Amy wasn’t her usual sunny self when these top teeth were coming through. We used more teething pills and rubbed bonjela on her gums. I resorted to Panadol at night to help me sleep, I mean help Amy sleep! She chewed on rusks, teething rings and even ice cubes seemed to help. A few weeks went by and I realised just how bad it had been when suddenly Amy was chatty, cheerful and more importantly, she was sleeping again.

My experience of parenthood has been largely in retrospect with the gift of hindsight. What I mean is that its like a really fast, scarey rollercoaster that while you are on it, everything whirs past in a blur and you feel dizzy and sick at the same time as completely exhilarated! Its only when you are safely on the ground again, looking up at the ride that you realise how dangerous it was and how afraid you felt but because of the adrenalin still rushing through your body you almost feel brave enough to get on for another ride.

Amy’s next four teeth seemed to come at the same time.
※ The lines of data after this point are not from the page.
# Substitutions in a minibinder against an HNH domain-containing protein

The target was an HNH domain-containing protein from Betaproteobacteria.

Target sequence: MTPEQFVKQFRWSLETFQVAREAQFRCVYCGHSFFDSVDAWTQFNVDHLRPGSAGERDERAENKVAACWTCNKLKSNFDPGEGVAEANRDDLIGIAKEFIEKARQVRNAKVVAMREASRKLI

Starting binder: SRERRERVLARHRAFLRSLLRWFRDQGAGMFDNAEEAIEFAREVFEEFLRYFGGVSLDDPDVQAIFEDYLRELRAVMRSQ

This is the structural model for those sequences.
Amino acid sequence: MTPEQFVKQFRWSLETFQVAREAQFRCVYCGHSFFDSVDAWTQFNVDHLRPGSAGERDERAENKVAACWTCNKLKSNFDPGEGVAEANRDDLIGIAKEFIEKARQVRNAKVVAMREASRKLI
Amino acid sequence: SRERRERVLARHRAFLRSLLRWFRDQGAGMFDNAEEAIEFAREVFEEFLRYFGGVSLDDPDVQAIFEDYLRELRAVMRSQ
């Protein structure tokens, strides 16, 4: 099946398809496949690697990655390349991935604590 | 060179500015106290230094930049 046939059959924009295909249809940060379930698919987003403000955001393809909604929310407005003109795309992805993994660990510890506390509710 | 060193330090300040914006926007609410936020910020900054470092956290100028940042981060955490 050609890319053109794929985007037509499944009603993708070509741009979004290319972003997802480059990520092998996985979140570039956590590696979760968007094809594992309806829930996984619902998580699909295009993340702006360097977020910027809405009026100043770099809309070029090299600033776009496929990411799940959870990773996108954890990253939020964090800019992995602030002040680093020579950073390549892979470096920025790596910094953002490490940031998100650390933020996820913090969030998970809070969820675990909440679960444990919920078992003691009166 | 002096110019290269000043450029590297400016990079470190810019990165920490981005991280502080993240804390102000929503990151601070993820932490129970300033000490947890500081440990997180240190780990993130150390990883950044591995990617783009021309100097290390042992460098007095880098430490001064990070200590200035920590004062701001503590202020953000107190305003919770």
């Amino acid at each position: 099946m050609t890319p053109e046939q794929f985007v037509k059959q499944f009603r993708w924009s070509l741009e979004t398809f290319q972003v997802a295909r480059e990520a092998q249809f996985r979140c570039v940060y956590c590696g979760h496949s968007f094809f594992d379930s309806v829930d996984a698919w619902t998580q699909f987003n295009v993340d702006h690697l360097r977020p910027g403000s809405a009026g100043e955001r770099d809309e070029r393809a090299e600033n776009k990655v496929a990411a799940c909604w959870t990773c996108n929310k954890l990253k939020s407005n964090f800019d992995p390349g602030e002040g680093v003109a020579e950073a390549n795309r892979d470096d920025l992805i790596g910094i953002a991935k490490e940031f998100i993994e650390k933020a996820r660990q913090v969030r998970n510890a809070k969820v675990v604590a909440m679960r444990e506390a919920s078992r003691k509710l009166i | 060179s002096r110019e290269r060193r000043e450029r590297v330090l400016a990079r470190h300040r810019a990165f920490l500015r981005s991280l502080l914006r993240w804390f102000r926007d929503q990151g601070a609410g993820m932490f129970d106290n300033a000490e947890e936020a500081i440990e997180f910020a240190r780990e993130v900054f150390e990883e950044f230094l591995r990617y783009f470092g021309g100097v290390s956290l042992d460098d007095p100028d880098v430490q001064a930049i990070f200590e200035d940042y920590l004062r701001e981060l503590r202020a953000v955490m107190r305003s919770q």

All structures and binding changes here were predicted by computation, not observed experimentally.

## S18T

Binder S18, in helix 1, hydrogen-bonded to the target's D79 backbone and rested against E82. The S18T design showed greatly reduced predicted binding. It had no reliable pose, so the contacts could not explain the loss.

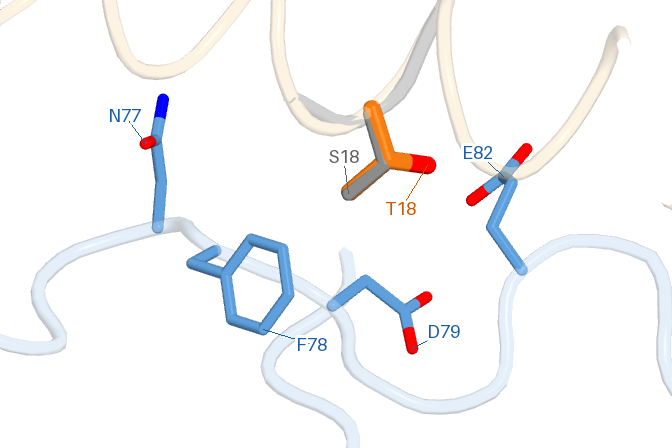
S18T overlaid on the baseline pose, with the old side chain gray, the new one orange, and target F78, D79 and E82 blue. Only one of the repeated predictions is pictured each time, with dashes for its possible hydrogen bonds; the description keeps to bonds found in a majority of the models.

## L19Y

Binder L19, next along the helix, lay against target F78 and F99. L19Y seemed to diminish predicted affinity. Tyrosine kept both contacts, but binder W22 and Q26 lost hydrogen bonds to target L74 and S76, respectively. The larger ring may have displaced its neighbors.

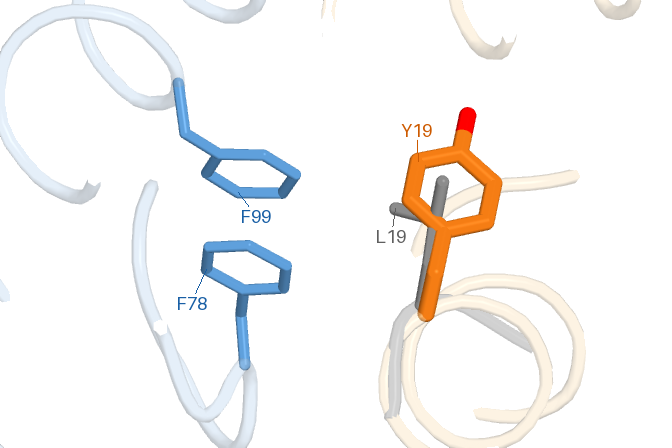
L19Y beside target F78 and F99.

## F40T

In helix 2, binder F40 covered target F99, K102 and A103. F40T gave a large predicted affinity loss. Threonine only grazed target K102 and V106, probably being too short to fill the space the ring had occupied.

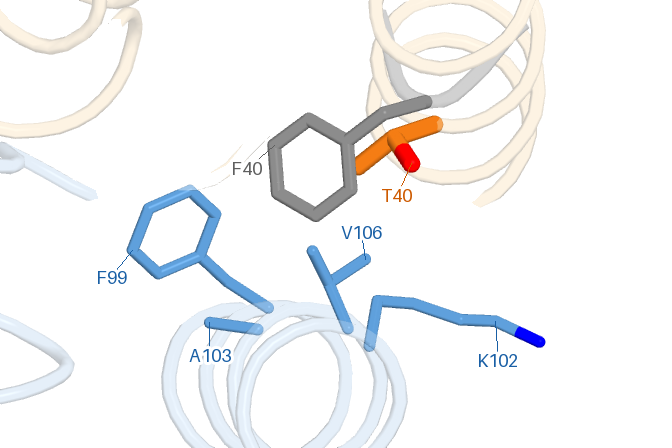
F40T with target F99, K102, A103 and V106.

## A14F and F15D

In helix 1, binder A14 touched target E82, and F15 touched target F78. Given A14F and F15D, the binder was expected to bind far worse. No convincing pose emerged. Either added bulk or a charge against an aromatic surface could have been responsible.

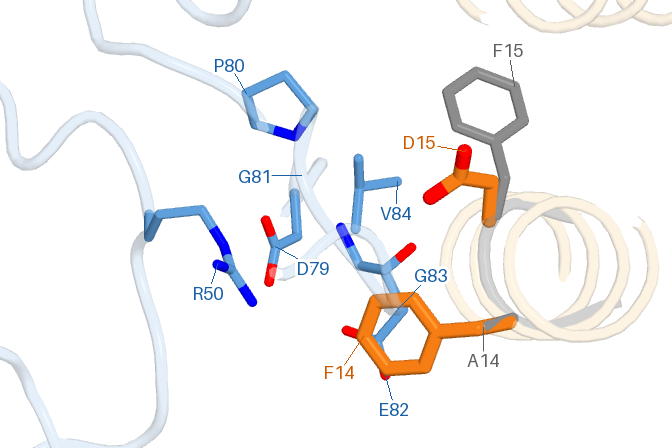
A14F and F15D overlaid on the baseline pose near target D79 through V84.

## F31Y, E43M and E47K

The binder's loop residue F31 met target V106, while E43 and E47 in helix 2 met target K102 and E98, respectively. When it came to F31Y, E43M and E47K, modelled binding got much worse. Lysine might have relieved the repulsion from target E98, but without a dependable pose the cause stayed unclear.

Just before we went away for Easter to Brisbane I noticed another bottom tooth was peeping through on her right side. At the same time the next top two came through which was largely a surprise because I was thinking that these might not appear, ever, due to a congenital missing lateral teeth thing in my family that skips a generation (me) and could be visited upon my children. Thankfully my Dad accepts full responsibility and has offered to pay for the orthodonist! So I was surprised to see these teeth until Mum mentioned that no one is quite sure how it works and although she might get her milk teeth through, she might end up missing the adult versions. At the same time as Amy was cutting these teeth she was also suffering from what might have been a slight ear infection and I took her to the Dr after a week of snotty noses and refusal to nap during the day. The Dr suggested I was better equipped to make a diagnosis on my own child and recommended I “keep an eye on her” for a few days before deciding whether or not to give her the antibiotics she prescribed, if I decided to use them. Very helpful, thank you useless Dr! In the end I gave her the muti and within a day she was back to her sunny self. Another case of standing at the bottom of the rollercoaster and realising quite how horrible the ride had been!

A very good friend once said to me that if a child is acting out of sorts, then its probably sick and this is excellent advice, albeit hard to remember when you are doing the loop-de-loop on a rollercoaster! Which brings us to why I have been thinking about teething again for the last few days. Amy has not been herself since the weekend. This phrase “not been herself” is slightly misleading considering she is only nine and three quarters of a month old and therefore isn’t really a self quite yet. But she has been miserable during the day and waking EVERY HOUR at night. As a result I conclude she is teething. Yesterday afternoon I gave her some Panadol after taking her temperature which was elevated. That in conjunction with a snotty nose, mouthful of dribble and general crankiness points towards more sleepless nights ahead for Ron and I.

The worst part? I still can’t find any evidence of these damn teeth but I do have a plaster on my finger from trying to find them!